“有人去藥鋪鬨事了?”
嬸娘往椅子上靠了靠,一手托腮:
“回春堂在府衙裡有些關係,還雇傭了三個鍛體到了頭的武夫。”
“能在回春堂鬨事的寥寥無幾,能讓你失神的,我猜猜,是見著了咱們的仇人那波兒人了?”
李觀一張了張口,無可奈何地歎了口氣,這女子帶著他東躲西藏安然無恙十年之久,心思細膩得很,他此時的性格謹慎,全是在這十年耳濡目染之中從嬸娘身上學來的,道:
“就知道瞞不過你。”
然後把事情說了一遍,隻藏去了青銅鼎,女子想了想,輕聲道:
“赤龍法相……入夜學武,如果是他的話,可以。”
“至於那些雲紋騎。”
“我們來這裡兩年了,再過幾個月又要離開,多一事不如少一事,往後觀一你避著他們些。”

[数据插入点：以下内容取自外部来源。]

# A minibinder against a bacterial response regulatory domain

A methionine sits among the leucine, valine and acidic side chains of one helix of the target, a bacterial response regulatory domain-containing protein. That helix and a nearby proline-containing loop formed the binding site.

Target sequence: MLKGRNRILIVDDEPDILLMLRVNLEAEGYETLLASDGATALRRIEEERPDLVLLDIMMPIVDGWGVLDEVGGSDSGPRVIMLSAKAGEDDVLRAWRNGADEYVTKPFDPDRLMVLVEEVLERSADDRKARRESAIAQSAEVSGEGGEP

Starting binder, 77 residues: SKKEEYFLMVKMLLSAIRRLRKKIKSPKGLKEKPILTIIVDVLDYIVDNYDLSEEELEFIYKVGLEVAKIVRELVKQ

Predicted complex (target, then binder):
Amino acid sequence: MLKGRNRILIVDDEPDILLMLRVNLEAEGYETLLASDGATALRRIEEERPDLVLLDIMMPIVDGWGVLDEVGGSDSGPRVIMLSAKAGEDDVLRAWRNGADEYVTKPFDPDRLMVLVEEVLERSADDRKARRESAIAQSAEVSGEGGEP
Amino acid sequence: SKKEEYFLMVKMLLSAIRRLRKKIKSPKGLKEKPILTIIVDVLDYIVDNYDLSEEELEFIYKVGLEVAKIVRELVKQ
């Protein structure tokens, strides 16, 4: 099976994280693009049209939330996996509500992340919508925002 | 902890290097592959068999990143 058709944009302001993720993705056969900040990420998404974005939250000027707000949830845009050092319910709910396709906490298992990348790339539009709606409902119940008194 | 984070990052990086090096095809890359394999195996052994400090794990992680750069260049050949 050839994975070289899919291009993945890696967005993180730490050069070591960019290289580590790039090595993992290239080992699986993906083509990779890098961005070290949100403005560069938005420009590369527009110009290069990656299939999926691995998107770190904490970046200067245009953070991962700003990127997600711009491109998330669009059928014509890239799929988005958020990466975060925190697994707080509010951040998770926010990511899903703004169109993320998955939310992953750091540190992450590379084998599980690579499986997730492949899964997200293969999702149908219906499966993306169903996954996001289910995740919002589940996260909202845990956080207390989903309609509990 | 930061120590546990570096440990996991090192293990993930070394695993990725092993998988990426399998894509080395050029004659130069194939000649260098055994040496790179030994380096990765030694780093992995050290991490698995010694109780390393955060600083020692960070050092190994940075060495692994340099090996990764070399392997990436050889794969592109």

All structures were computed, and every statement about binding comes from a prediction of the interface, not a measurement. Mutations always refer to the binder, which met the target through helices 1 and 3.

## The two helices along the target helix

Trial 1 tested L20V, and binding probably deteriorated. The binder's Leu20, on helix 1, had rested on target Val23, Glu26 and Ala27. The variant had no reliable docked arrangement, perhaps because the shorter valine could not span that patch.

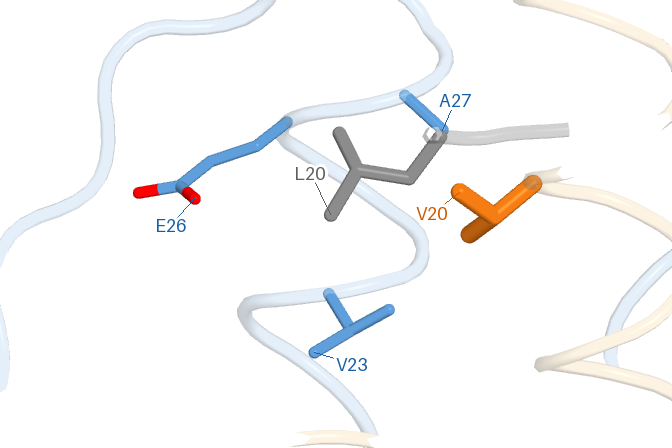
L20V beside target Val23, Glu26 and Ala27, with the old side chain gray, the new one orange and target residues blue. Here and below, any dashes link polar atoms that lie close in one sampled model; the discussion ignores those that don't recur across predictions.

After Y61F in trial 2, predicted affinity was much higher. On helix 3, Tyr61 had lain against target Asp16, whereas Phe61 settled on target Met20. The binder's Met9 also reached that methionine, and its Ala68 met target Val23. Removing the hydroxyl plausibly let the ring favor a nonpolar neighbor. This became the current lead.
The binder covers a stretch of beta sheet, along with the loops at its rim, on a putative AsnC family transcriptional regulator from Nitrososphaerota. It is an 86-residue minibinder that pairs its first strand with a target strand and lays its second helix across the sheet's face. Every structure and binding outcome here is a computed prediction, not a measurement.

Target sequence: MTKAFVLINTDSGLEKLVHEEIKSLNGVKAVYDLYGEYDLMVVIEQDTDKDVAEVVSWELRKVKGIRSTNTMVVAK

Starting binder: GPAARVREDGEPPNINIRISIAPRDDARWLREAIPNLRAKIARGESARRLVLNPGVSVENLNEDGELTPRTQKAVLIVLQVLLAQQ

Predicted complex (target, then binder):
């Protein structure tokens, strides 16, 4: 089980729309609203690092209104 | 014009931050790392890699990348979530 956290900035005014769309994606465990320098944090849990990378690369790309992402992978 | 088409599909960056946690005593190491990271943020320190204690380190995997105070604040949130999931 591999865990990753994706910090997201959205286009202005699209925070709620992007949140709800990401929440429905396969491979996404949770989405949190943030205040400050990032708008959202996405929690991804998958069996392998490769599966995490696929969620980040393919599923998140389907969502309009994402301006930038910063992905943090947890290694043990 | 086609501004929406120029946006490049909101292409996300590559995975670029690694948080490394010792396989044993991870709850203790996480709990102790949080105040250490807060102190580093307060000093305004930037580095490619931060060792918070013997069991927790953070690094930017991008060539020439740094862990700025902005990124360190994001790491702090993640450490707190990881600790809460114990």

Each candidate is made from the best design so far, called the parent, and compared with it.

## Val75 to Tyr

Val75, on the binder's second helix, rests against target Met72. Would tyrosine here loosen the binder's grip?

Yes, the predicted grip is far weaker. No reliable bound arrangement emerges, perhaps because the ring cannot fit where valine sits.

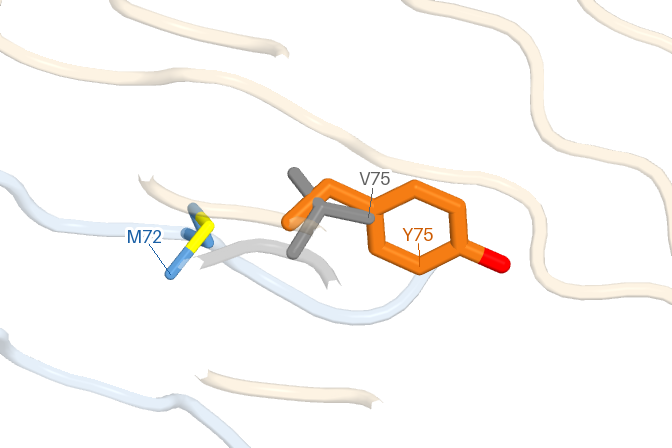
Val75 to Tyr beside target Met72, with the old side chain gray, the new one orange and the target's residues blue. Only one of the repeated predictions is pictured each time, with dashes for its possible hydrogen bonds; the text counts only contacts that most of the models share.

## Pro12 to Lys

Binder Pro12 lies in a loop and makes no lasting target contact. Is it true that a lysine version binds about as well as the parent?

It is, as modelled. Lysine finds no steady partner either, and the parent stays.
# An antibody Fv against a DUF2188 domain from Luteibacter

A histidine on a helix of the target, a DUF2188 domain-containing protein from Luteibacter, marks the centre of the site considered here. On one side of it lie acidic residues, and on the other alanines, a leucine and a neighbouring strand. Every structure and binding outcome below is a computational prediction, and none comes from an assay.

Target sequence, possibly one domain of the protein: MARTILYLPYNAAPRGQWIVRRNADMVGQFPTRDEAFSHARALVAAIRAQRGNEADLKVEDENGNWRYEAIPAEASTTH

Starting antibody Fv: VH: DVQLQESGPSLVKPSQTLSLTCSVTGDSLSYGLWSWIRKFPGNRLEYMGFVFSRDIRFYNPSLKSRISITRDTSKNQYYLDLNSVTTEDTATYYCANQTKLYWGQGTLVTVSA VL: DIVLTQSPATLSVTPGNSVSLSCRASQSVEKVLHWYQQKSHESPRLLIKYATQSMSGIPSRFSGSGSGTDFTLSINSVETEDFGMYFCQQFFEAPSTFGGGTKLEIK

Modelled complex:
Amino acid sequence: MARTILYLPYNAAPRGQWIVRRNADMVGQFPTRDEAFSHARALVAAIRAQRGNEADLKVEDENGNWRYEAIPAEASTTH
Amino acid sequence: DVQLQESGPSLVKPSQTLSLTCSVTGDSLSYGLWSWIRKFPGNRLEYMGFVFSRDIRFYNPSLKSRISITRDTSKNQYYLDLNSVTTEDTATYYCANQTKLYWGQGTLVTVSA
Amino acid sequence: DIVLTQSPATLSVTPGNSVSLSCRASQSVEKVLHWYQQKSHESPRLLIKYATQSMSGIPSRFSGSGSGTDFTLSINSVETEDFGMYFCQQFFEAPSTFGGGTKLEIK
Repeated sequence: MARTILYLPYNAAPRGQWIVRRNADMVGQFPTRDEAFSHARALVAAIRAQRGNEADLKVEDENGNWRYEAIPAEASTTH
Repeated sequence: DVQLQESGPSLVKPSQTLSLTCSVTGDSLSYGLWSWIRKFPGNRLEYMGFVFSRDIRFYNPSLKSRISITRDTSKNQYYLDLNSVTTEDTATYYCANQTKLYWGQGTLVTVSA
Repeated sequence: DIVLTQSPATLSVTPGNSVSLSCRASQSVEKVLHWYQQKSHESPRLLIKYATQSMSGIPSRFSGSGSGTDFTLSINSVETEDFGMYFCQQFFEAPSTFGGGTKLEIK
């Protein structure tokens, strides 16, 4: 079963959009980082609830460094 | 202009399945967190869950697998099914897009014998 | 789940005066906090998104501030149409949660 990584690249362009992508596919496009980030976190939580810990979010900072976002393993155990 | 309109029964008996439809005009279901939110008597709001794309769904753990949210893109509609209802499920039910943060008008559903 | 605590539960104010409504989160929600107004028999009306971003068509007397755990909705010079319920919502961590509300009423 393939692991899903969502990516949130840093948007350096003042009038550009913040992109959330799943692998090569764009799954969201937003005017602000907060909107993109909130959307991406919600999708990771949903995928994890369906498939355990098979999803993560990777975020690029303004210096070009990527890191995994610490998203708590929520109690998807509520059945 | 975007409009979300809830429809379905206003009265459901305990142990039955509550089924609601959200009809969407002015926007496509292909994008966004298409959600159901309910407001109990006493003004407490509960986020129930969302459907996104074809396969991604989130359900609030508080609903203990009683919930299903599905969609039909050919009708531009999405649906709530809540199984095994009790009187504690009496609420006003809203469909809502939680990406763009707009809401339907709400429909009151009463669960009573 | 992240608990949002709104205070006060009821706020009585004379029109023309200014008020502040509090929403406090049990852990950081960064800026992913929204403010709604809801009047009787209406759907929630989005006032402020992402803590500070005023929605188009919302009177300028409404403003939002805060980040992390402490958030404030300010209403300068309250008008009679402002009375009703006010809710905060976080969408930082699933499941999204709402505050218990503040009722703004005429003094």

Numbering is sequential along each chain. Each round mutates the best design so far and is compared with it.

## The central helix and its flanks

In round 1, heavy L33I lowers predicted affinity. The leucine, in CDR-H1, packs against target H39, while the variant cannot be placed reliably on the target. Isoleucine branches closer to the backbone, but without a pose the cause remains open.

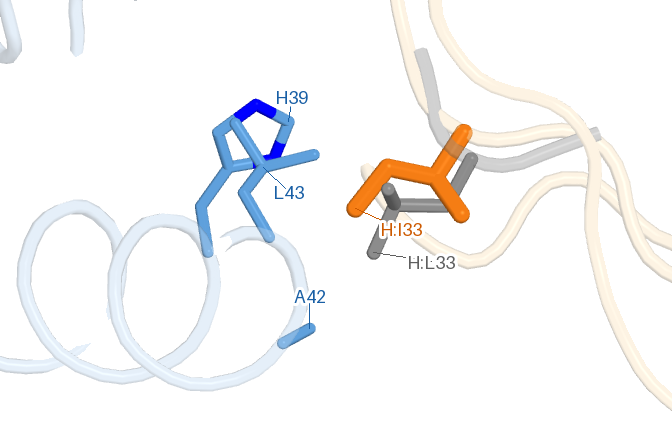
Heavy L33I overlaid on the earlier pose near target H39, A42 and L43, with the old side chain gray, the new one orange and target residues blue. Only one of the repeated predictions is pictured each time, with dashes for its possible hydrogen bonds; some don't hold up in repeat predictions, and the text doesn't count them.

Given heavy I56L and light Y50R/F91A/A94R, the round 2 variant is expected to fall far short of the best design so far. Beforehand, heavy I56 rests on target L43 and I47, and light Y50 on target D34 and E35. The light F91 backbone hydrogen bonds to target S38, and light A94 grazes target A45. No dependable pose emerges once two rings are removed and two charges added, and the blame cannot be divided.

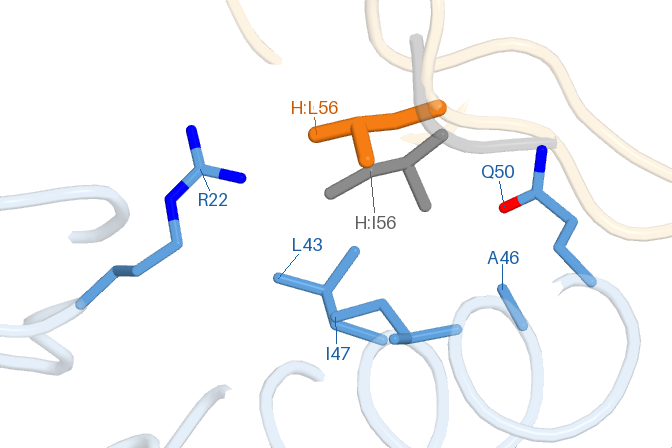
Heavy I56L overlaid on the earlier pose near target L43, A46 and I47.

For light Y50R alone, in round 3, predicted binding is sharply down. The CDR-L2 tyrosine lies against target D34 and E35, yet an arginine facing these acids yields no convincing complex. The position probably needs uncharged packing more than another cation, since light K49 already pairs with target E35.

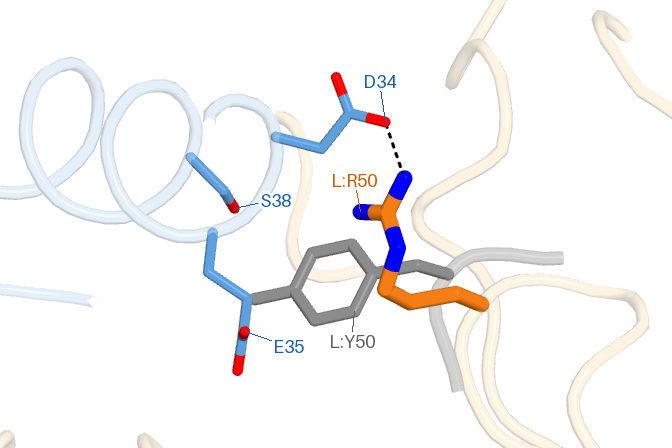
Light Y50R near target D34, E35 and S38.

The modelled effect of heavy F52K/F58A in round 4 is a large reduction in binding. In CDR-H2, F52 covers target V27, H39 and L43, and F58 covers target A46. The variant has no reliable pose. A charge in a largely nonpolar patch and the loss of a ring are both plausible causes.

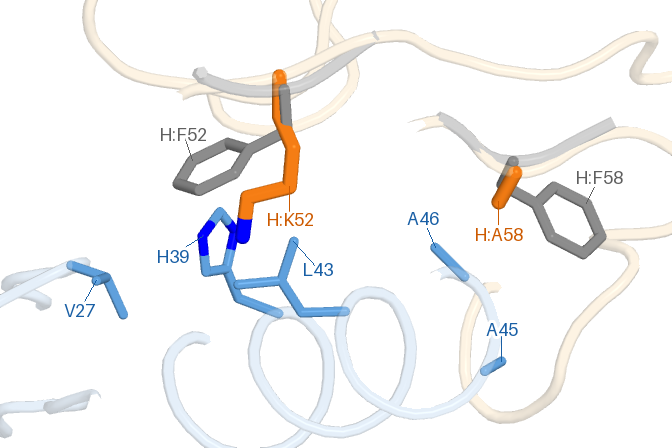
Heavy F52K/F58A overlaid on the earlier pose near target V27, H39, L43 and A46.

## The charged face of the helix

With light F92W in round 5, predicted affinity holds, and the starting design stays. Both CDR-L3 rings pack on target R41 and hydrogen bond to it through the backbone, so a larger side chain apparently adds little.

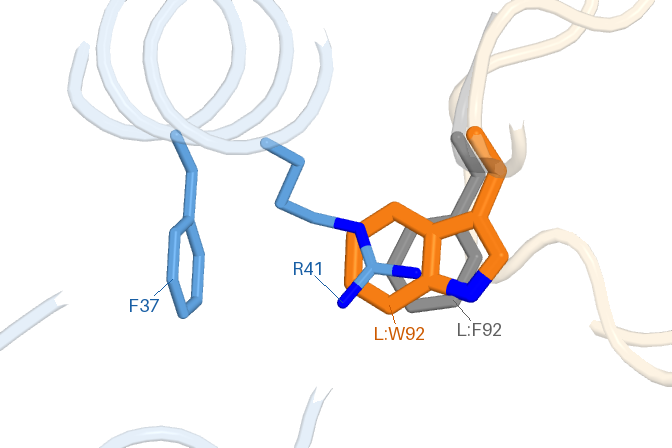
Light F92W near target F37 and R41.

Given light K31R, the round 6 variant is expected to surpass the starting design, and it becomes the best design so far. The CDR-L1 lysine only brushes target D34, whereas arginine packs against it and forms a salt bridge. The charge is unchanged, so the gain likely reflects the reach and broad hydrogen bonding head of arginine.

“若是真的運氣不好被撞上了,不要心裡有氣,忍一忍無妨的。”
“老話總是說,得饒人處且饒人,退一步亦可從容自在,尤其你年少,在外麵不要和彆人爭鋒鬥氣的……”
女子嗓音溫軟,勸說的話語總是讓李觀一想到上輩子的老媽,每次他出遠門的時候,老媽都會這樣勸他說,在外麵不要和人吵鬨,避一避也行,少年人的臉色不由柔軟黯淡了下。
他左邊手裡忽然被塞了件東西,是一塊兒銀子。
然後忽然有一絲絲冷意,抬起頭來,看到嬸娘手裡多出了一把帶著劍鞘的短劍,劍鞘古樸,李觀一微微一愣,嬸娘已經把這劍鞘拔了出來,劍身約莫小臂長短,散發一團朦朦清光。
嬸娘微微笑了笑,輕輕一下,短劍斬落下來,木桌無聲無息被切斷了一個角,而後斜著削了一下,那口老鐵鍋便被切了一個環落地,同樣毫無聲息。
短劍上密布著鍛打留下的雲紋,正反麵各自有兩個密文。
這種銘文嬸娘教過他。
正麵是慕容,反麵兩個字是秋水。
是短劍的名字。
也是嬸娘的名字。
這個名字總讓李觀一想起那個名聲赫赫的慕容世家,慕容世家在江南第十八州,那是陳國在十二年前失去的土地,也是他們這一路奔波潛藏緩慢靠近的方向。
慕容秋水將這把短劍放在少年人的右手裡,輕聲道:
“男兒不可無城府,若是用銀子解決的問題,就用銀子,討個饒便是,不丟人。”
“男兒不可無凶性,若是他們還不依不饒的話,就用劍。”
李觀一下意識道:“嬸娘你不是說那句老話,忍一忍亦得自在,避一避海闊天空,多一事不如少一事嗎?”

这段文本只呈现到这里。